Look below for the line containing "Scientist: Assess Ile55Met"; from there through the line containing "Colleague: Likely neither;", both lines included, please set down each line exactly and nothing else.

Top of PROVIDED RECORDS

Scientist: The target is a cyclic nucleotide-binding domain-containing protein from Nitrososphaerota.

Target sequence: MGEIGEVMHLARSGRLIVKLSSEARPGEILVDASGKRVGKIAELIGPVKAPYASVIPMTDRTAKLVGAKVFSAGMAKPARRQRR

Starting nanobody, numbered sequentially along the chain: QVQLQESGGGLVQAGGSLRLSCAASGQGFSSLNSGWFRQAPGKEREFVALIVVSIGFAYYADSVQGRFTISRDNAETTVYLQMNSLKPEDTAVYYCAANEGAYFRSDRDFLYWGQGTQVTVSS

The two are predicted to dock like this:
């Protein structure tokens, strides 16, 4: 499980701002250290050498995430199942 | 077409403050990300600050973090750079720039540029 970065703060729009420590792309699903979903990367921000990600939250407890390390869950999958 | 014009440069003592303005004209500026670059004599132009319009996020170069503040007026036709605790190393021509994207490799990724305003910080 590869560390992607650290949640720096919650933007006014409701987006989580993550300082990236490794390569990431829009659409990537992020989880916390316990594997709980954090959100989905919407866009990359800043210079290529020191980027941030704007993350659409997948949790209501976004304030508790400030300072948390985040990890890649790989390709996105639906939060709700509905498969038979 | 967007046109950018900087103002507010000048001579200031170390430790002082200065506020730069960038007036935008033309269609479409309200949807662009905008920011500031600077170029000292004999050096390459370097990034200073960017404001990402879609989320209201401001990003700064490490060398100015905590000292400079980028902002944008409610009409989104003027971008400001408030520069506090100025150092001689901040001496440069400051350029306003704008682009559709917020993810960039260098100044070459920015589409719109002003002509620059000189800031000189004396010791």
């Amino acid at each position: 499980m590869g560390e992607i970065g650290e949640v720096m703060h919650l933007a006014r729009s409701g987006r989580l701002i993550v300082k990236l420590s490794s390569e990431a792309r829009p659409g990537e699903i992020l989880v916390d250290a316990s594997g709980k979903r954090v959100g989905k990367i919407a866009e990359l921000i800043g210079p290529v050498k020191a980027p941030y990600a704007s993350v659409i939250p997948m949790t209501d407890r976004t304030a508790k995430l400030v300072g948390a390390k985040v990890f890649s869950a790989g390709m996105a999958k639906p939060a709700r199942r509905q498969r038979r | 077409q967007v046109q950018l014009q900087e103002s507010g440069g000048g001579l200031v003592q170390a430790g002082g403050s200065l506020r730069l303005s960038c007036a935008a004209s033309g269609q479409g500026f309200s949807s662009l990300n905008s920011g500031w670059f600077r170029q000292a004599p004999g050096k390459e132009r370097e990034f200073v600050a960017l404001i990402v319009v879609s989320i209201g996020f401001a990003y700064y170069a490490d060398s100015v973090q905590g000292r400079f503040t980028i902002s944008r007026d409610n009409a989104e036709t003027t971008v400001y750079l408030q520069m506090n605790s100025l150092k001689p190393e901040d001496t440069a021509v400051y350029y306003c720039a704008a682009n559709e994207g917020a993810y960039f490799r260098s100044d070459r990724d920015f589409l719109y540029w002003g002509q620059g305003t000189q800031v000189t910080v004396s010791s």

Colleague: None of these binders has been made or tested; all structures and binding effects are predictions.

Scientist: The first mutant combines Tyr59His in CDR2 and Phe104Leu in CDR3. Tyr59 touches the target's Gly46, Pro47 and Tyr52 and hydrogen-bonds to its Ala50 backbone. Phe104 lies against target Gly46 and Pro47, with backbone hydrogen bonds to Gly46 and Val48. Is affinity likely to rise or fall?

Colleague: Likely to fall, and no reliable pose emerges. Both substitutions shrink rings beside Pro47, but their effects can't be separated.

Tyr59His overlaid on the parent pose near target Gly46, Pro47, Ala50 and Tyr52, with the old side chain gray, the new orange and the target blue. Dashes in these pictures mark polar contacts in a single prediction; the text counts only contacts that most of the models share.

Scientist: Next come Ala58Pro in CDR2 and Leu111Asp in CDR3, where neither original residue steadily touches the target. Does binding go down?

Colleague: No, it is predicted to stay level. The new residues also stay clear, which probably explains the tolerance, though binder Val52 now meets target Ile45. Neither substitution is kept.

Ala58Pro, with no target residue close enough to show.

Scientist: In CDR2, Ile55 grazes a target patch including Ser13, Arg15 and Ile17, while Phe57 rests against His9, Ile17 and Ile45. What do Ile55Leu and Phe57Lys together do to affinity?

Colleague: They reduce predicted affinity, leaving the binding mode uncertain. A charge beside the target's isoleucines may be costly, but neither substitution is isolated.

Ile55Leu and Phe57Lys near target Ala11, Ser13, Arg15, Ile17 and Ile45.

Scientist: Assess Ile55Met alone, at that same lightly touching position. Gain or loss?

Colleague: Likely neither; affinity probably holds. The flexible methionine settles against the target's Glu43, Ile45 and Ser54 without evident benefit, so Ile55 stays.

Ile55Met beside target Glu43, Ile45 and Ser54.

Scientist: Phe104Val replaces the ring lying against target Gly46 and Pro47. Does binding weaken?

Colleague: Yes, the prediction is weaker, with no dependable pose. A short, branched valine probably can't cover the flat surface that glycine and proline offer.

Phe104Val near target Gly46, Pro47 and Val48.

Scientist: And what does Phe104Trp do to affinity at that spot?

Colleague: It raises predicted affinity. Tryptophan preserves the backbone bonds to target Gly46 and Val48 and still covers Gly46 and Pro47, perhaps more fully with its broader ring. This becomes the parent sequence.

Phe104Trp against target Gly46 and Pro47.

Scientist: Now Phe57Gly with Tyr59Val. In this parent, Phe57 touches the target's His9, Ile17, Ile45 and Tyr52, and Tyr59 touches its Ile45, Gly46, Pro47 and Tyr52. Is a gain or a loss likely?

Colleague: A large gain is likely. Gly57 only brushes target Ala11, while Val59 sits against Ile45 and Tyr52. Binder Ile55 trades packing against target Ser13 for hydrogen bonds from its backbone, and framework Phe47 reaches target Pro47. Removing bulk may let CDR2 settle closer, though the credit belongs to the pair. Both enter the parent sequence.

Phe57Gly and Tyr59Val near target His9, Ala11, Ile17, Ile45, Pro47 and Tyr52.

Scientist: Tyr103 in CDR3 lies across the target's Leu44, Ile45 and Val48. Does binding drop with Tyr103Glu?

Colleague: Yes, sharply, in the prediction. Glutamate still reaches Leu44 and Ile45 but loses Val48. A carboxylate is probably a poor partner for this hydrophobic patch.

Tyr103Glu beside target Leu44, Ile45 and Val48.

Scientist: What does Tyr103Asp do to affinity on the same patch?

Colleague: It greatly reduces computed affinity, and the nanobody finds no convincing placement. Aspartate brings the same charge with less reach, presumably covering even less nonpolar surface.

Bottom of PROVIDED RECORDS

_TASK ANSWER_
Scientist: Assess Ile55Met alone, at that same lightly touching position. Gain or loss?

Colleague: Likely neither; affinity probably holds. The flexible methionine settles against the target's Glu43, Ile45 and Ser54 without evident benefit, so Ile55 stays.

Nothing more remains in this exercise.